*** Opening of DATA PROVIDED ***
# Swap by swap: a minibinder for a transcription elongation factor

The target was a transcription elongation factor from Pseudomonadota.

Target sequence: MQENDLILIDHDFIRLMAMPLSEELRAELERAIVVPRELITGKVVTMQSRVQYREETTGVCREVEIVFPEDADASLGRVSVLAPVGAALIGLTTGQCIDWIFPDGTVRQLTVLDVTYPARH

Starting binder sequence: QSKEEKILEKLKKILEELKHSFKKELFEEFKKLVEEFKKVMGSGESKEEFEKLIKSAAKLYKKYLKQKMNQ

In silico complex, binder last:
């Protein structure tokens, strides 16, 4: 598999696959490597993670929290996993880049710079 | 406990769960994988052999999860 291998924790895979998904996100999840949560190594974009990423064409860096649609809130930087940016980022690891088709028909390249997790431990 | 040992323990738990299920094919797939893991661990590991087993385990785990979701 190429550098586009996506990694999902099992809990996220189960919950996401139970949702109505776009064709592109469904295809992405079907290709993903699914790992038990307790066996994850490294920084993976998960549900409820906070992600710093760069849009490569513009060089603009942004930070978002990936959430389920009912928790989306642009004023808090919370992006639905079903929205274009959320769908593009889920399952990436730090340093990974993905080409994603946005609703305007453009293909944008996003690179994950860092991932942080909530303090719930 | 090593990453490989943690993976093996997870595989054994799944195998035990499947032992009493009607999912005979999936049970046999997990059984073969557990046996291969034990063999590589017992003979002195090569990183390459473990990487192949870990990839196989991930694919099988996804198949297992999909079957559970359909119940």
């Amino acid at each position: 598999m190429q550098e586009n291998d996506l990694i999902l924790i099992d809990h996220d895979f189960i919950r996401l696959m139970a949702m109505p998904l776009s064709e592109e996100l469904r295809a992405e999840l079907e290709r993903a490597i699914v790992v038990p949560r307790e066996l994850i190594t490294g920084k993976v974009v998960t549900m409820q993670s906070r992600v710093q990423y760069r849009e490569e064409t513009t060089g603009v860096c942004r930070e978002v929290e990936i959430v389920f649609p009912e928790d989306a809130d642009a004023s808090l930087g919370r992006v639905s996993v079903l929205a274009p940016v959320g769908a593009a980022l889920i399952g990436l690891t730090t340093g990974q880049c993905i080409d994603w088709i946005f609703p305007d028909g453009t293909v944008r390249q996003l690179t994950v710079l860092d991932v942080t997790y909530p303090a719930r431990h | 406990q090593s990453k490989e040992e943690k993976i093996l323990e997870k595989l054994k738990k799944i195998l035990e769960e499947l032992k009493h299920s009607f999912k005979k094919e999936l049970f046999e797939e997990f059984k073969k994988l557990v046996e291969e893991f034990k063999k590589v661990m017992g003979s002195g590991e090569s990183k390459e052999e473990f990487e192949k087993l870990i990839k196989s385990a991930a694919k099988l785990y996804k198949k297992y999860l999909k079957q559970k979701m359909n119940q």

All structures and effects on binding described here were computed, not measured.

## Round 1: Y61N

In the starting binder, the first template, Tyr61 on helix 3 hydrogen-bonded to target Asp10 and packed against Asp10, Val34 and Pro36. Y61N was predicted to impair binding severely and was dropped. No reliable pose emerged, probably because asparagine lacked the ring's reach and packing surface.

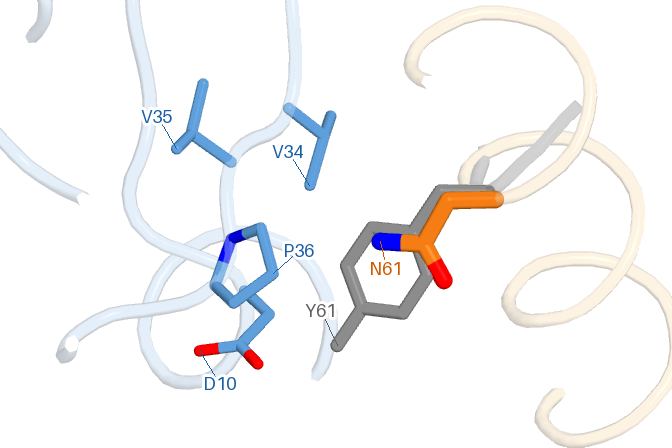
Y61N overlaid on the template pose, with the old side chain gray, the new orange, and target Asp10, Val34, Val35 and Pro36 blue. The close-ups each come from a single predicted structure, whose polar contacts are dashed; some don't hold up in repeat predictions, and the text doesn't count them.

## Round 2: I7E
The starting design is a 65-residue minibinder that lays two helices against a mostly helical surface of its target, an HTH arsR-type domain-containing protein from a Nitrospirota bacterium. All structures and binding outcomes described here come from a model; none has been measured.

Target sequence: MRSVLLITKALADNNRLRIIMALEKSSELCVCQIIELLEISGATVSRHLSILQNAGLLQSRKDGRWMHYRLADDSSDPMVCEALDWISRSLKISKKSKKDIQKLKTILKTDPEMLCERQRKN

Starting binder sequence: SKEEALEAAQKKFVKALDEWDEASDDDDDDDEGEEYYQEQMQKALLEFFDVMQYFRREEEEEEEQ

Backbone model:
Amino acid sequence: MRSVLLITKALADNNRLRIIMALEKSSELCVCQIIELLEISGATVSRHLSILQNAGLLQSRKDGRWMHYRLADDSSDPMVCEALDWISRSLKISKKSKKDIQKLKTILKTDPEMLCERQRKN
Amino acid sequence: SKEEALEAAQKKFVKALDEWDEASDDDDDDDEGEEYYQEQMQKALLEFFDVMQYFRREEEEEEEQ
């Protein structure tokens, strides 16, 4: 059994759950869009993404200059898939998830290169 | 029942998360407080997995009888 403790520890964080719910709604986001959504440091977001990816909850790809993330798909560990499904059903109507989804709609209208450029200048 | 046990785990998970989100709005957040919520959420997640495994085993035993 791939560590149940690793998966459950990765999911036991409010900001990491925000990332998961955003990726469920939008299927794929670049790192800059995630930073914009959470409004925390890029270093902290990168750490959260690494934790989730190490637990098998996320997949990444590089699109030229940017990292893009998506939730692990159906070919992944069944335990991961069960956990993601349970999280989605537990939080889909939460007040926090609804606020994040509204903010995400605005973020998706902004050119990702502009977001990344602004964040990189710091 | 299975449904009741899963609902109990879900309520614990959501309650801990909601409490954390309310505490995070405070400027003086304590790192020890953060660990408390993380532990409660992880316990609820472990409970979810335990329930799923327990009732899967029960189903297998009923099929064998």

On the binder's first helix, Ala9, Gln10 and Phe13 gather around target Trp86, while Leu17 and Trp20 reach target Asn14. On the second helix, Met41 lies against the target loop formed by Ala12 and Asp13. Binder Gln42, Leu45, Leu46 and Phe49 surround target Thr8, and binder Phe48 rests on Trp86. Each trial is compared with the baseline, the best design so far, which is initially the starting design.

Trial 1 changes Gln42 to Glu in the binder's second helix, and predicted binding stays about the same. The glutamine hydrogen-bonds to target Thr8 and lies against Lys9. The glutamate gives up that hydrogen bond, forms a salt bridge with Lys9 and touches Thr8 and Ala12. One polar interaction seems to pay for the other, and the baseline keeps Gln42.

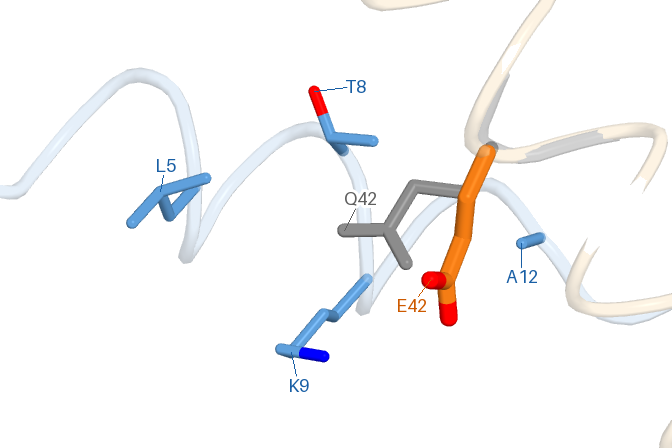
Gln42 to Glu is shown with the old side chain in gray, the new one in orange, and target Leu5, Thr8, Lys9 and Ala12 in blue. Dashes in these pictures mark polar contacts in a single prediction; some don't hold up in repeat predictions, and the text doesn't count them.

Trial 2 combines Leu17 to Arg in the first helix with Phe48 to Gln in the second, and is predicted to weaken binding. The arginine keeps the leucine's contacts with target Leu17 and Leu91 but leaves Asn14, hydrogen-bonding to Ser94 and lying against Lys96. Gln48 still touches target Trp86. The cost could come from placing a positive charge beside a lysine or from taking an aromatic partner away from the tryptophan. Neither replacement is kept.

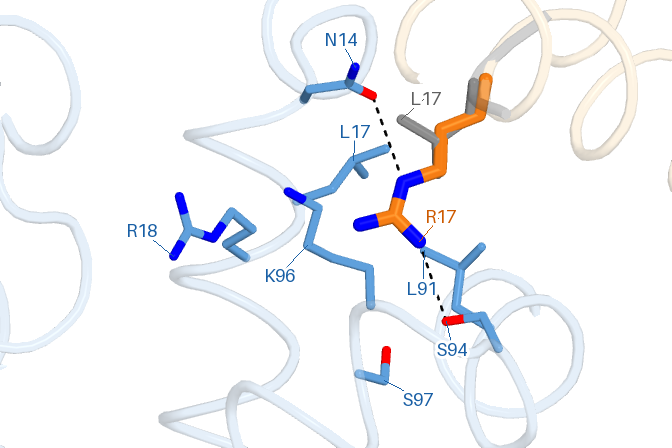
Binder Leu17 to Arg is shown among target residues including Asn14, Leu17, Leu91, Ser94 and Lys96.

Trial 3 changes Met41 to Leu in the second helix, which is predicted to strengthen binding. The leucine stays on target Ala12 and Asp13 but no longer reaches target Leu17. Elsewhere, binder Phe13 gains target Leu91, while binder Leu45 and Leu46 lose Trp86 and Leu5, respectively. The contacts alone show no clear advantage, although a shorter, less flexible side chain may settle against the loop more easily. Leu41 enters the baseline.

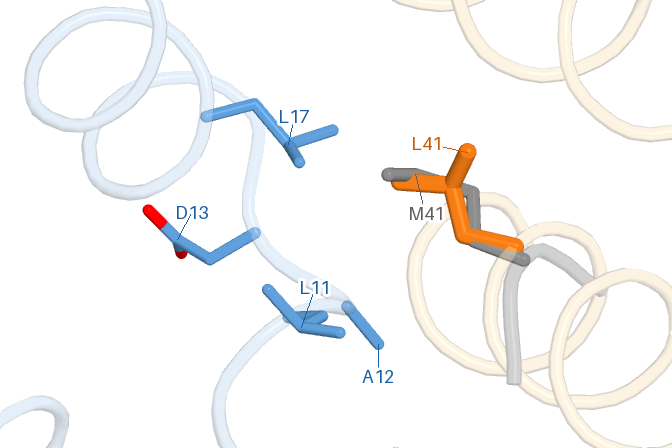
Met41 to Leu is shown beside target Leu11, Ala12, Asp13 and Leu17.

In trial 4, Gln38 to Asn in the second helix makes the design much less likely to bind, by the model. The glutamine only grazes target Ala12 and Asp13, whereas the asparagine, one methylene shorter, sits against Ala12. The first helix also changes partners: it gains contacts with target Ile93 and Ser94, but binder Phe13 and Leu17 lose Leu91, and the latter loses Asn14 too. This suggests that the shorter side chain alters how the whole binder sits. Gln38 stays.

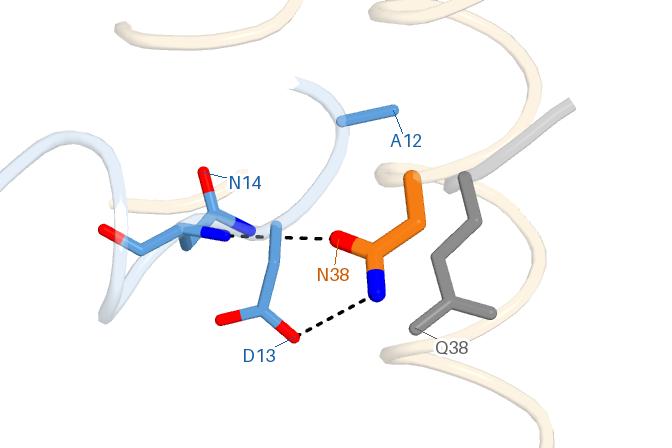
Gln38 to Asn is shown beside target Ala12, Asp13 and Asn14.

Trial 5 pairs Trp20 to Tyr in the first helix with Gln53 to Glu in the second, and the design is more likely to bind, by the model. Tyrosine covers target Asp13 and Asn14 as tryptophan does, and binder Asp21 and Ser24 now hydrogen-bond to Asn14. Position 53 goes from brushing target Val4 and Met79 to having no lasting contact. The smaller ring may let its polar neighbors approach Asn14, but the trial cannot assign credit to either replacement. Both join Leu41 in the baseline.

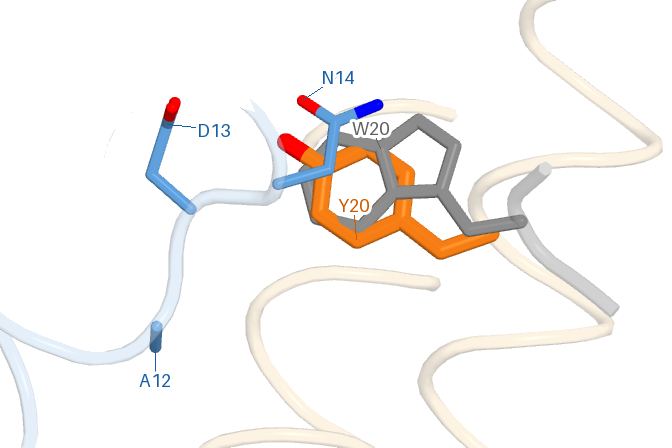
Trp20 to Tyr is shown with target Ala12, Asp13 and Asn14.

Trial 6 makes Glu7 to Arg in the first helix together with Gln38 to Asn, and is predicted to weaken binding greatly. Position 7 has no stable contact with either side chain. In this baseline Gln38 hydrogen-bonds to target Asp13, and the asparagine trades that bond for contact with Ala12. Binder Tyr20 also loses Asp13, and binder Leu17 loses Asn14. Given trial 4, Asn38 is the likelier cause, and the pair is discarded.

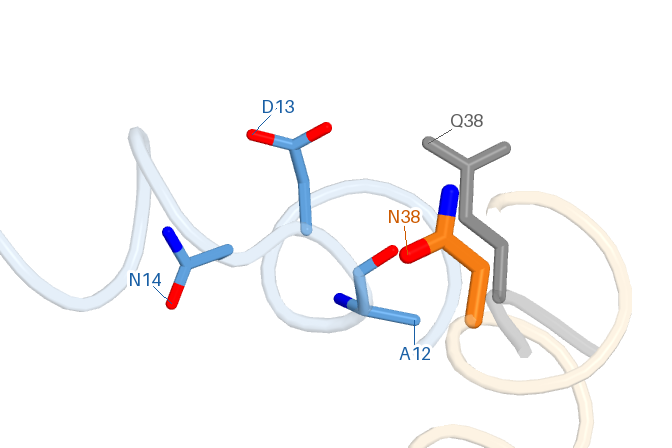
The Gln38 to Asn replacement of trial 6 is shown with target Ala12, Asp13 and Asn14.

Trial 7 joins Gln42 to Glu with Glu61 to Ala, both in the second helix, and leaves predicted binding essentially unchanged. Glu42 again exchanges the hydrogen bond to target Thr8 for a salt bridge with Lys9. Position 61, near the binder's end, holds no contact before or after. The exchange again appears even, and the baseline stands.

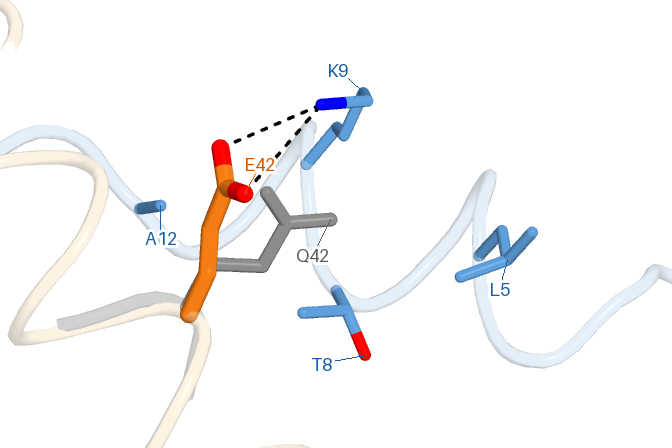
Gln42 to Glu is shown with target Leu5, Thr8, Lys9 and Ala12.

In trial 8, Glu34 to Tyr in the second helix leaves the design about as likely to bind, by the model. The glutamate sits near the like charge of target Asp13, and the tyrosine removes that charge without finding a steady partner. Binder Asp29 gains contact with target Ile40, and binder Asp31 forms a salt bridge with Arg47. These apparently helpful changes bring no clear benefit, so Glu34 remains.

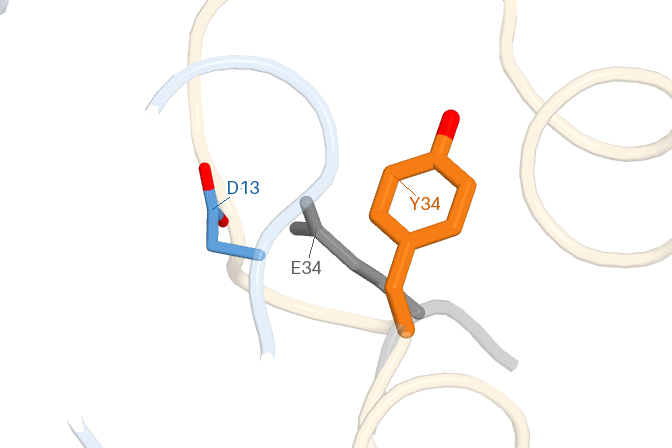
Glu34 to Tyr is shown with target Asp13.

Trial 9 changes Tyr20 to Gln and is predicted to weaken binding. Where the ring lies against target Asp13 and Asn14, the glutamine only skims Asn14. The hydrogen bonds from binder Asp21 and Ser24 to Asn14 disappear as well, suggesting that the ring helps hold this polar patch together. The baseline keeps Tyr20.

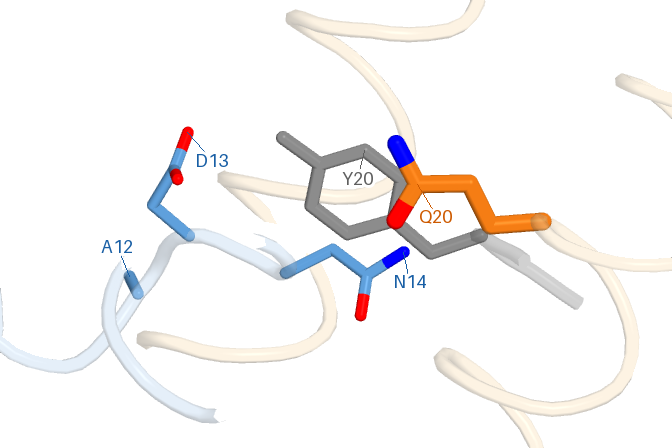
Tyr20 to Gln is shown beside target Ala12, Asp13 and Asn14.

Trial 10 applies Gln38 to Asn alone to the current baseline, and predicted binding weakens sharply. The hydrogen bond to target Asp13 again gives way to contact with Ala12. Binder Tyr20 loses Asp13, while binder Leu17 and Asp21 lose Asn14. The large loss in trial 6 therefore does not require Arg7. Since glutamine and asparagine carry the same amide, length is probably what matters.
*** Close of DATA PROVIDED ***
## EXERCISE PROMPT
Number of lines above with the word "factor": supply it alone.

## RESPONSE BELOW
2